Existen diferentes maneras de inhibir esta vía de endocitosis. Desde agentes químicos como sacarosa o clorpromazina hasta siRNAs o mutantes dominantes negativas de los componentes estructurales de la vía (Tabla I).
Endocitosis mediada por caveolas
La segunda vía de endocitosis mejor caracterizada es la mediada por caveolas. En esta ruta, las caveolinas son el principal componente estructural. A diferencia de clatrina que requiere proteínas accesorias para ser reclutada a la membrana, las caveolinas son proteínas integrales que están asociadas a microdominios en la membrana plasmática ricos en colesterol y esfingolípidos también llamados balsas lipídicas6. La formación de la caveola depende de la expresión de caveolina-1 en células no musculares y de caveolina-3 en células de músculo6. Estas proteínas forman oligómeros que cubren las vesículas, las cuales son liberadas de la membrana plasmática, a través de la acción de dinamina, a estructuras llamadas caveosomas presentes en el interior de la célula (Figura 1)7. La ausencia de marcadores para endosomas tempranos, tardíos y de reciclaje indica que estas estructuras representan un nuevo tipo de organelos7. A diferencia de los endosomas, estos organelos tienen pH neutro.

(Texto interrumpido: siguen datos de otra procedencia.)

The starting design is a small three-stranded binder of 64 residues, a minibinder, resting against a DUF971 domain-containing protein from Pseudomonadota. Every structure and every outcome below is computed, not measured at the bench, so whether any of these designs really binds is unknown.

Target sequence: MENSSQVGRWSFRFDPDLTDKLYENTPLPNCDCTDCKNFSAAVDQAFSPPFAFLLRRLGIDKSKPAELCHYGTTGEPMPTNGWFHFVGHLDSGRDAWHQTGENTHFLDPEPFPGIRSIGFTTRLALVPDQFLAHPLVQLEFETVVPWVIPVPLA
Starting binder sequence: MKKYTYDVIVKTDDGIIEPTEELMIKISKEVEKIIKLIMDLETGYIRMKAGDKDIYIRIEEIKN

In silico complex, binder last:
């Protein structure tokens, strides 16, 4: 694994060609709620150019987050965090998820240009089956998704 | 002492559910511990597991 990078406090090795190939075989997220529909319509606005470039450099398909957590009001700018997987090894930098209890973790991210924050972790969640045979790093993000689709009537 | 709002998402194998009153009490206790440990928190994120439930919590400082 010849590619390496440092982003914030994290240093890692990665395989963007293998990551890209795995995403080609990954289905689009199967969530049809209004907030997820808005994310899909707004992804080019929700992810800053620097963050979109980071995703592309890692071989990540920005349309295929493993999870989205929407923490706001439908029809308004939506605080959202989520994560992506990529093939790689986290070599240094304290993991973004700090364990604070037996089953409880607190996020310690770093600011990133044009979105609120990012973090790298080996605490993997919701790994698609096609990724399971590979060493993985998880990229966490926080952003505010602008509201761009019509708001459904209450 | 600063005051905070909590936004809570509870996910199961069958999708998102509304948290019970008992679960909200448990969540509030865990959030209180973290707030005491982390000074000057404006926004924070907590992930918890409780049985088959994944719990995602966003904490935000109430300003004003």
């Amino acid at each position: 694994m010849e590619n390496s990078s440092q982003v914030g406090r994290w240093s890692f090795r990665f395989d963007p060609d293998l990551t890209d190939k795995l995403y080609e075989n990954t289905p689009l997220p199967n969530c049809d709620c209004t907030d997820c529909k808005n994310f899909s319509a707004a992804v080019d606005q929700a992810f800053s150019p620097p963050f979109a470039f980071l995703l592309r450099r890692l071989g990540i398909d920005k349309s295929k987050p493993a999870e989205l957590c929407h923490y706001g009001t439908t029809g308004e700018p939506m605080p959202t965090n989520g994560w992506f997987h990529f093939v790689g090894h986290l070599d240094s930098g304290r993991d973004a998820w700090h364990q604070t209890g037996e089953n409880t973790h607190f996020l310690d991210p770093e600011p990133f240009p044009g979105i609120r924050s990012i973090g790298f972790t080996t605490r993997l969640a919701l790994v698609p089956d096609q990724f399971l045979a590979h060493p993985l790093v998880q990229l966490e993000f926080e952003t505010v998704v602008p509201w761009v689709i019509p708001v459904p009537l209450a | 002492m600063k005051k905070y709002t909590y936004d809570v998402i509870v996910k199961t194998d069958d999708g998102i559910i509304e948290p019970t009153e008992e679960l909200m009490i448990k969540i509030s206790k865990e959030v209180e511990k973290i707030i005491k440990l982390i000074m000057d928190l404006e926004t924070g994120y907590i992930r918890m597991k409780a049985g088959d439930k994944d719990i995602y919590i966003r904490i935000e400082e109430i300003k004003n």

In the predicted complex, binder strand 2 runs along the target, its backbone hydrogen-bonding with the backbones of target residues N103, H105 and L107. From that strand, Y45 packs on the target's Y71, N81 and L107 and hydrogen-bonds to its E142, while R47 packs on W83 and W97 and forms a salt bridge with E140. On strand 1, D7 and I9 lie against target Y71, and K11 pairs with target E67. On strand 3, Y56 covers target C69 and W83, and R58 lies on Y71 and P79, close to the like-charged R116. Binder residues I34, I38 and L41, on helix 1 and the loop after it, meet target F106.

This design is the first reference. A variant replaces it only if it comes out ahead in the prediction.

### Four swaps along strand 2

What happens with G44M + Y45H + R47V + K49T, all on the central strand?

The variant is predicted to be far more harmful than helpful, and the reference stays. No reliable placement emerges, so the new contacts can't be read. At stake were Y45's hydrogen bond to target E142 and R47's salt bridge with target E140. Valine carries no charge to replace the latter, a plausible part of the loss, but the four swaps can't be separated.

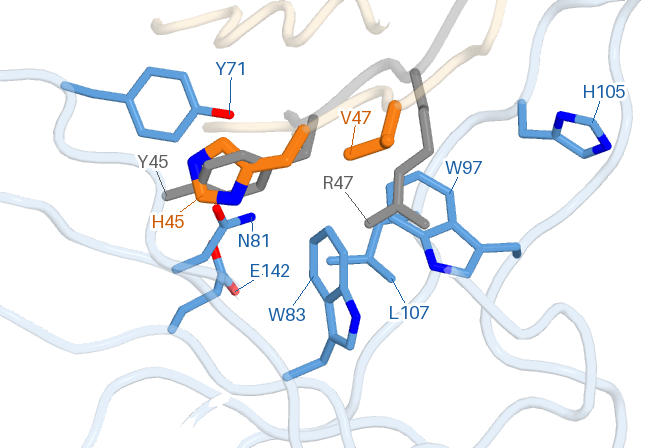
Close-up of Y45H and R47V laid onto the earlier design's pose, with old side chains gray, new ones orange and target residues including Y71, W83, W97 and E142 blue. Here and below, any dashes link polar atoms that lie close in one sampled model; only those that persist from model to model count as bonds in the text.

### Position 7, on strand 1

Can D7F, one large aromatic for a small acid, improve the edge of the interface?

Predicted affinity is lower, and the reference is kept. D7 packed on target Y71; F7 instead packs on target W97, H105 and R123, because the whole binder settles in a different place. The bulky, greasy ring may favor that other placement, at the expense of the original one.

El tratamiento de las células con genisteína, un inhibidor de tirosín cinasas extraído de la soya, bloquea la invaginación de las caveolas8. Se sabe que la cinasa Src fosforila a la caveolina-1 en la tirosina 14 y esto incrementa la dinámica de las caveolas. En la Tabla I se muestran otras maneras diferentes para inhibir esta vía.
Macropinocitosis
A diferencia de las otras vías de endocitosis, la macropinocitosis involucra la remodelación de grandes extensiones de la membrana plasmática a través de cambios en el citoesqueleto de actina lo que culmina con la internalización de fluido en grandes vacuolas llamadas macropinosomas (Figura 1)9,10. Éste es un proceso transitorio comúnmente inducido por factores de crecimiento que activan receptores de tirosín cinasas promoviendo cascadas de señalización que inducen cambios en el citoesqueleto de actina y en la membrana plasmática.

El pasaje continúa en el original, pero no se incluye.